Among all possible chemical compounds, it is estimated that between $10^{20}$ and $10^{60}$ may hold potential as small-molecule drugs. Evaluating each of these compounds experimentally would be far too time-consuming for chemists. Thus, in recent years, researchers have begun using artificial intelligence to help identify compounds that could make good drug candidates. One of those researchers is MIT Associate Professor Connor Coley, who develops and deploys computational models to analyze vast numbers of possible chemical compounds, design new compounds, and predict reaction pathways that could generate those compounds. "It’s a very general approach that could be applied to any application of organic molecules, but the primary application that we think about is small-molecule drug discovery," he says.
Coley's interest in science runs in his family, and he graduated high school at the age of 16. He chose chemical engineering at Caltech to combine his interests in science and math. During his undergraduate years, he also pursued an interest in computer science and worked in a structural biology lab using Fortran to solve protein crystal structures. After graduating, he came to MIT in 2014 to start a PhD, focusing on optimizing automated chemical reactions by combining machine learning and cheminformatics.
Coley's work included a DARPA-funded program called Make-It, aimed at using machine learning and data science to improve the synthesis of medicines from simple building blocks. He accepted a faculty position at MIT at age 25, drawn by the resources and interdisciplinary support for AI and science.
After a postdoc at the Broad Institute, where he worked on identifying small molecules from DNA-encoded libraries, he returned to MIT to build his lab. His lab aims to deploy AI to synthesize existing compounds and design new molecules. They have developed models like ShEPhERD, which evaluates potential new drug molecules based on their three-dimensional shapes, and FlowER, a generative AI model predicting reaction products based on fundamental physical principles.
Coley emphasizes the importance of grounding machine-learning models in an understanding of reaction mechanisms, akin to expert chemists. His students are also involved in optimizing chemical reactions through various research threads.

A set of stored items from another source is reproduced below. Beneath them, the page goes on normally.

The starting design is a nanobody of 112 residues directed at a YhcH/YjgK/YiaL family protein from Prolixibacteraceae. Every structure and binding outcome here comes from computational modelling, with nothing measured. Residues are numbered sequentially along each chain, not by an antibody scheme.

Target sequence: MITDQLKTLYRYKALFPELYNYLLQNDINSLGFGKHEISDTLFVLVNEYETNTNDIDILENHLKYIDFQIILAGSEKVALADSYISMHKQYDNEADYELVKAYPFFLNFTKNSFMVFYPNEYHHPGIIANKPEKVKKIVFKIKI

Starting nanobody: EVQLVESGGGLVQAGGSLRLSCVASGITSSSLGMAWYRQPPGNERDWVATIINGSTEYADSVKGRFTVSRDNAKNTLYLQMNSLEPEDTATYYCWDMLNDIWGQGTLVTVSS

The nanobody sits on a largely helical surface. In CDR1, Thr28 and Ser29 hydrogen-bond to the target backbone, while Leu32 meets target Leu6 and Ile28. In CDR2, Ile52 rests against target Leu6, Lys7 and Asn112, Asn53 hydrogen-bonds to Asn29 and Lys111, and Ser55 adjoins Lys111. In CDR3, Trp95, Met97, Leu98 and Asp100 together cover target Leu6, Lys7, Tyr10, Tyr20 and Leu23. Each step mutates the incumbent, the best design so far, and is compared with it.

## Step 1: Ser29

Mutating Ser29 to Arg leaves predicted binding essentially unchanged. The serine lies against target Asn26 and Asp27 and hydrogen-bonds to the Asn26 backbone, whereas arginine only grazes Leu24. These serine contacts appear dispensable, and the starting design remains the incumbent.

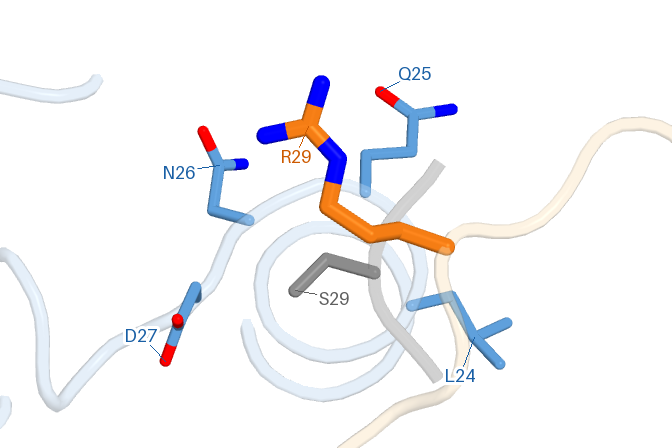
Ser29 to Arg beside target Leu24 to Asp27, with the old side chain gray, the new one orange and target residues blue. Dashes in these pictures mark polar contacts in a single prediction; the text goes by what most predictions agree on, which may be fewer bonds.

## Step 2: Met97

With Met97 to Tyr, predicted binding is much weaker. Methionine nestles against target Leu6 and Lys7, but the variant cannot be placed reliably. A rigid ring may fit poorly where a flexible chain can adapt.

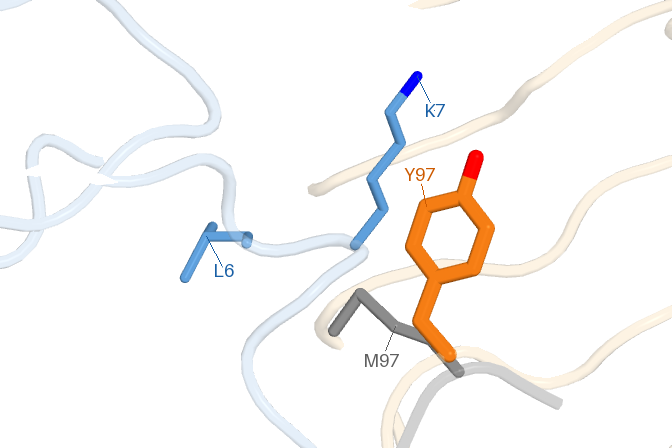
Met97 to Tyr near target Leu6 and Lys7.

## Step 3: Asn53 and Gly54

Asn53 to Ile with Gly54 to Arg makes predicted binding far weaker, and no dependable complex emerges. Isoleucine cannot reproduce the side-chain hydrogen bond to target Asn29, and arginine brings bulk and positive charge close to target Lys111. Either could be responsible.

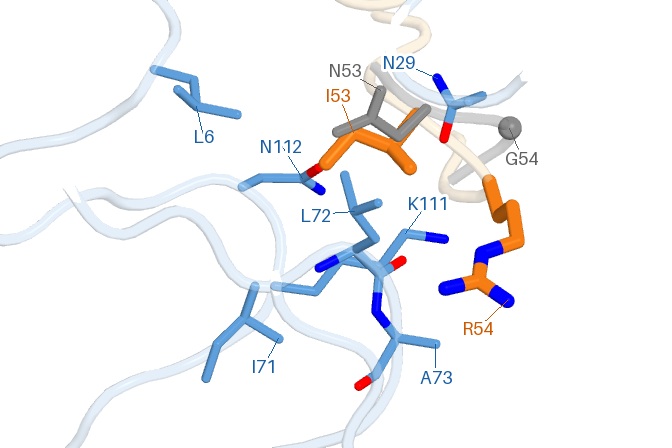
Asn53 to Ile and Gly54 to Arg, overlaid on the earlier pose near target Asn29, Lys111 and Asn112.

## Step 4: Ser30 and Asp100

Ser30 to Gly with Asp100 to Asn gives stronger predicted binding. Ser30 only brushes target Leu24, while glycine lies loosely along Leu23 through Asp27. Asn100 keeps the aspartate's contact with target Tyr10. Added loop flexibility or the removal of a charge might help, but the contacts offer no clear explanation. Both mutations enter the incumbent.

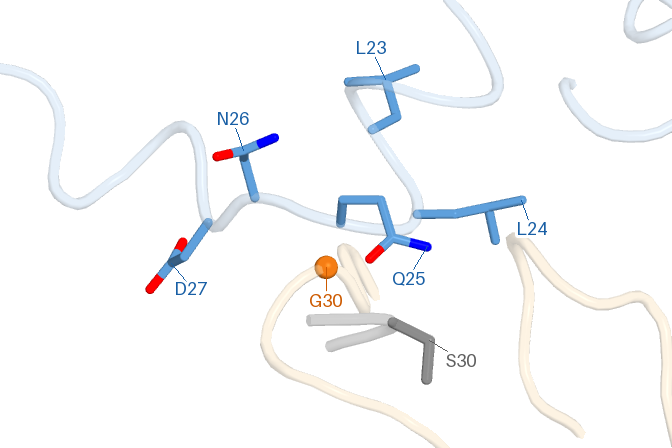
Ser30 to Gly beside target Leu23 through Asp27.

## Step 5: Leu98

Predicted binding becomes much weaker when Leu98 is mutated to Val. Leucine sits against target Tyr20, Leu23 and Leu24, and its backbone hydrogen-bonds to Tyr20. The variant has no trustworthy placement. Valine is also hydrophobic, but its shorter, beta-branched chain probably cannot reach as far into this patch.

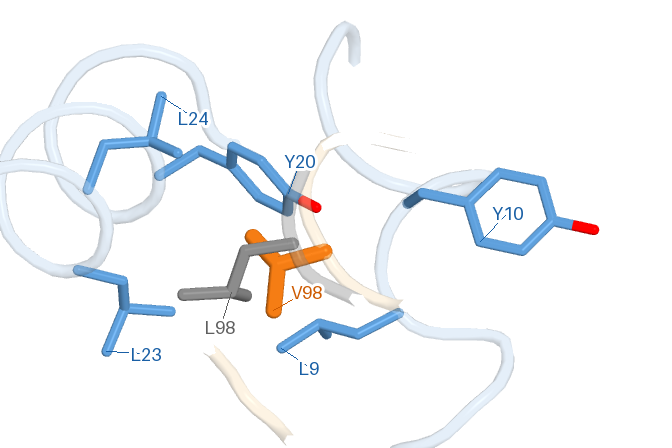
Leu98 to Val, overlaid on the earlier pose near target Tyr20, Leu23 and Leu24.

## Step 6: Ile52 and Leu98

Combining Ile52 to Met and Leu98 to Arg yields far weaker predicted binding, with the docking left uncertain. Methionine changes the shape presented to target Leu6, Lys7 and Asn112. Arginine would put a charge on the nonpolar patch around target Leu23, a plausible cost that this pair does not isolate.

Blogger's Review: Professor Coley's research exemplifies the profound integration of AI in the chemistry domain, particularly in drug discovery. By combining machine learning with chemical reaction mechanisms, the efficiency of new drug development can be significantly enhanced, paving the way for innovative pathways in the pharmaceutical industry. This intersection of fields is worth watching, as it may reshape the landscape of drug development.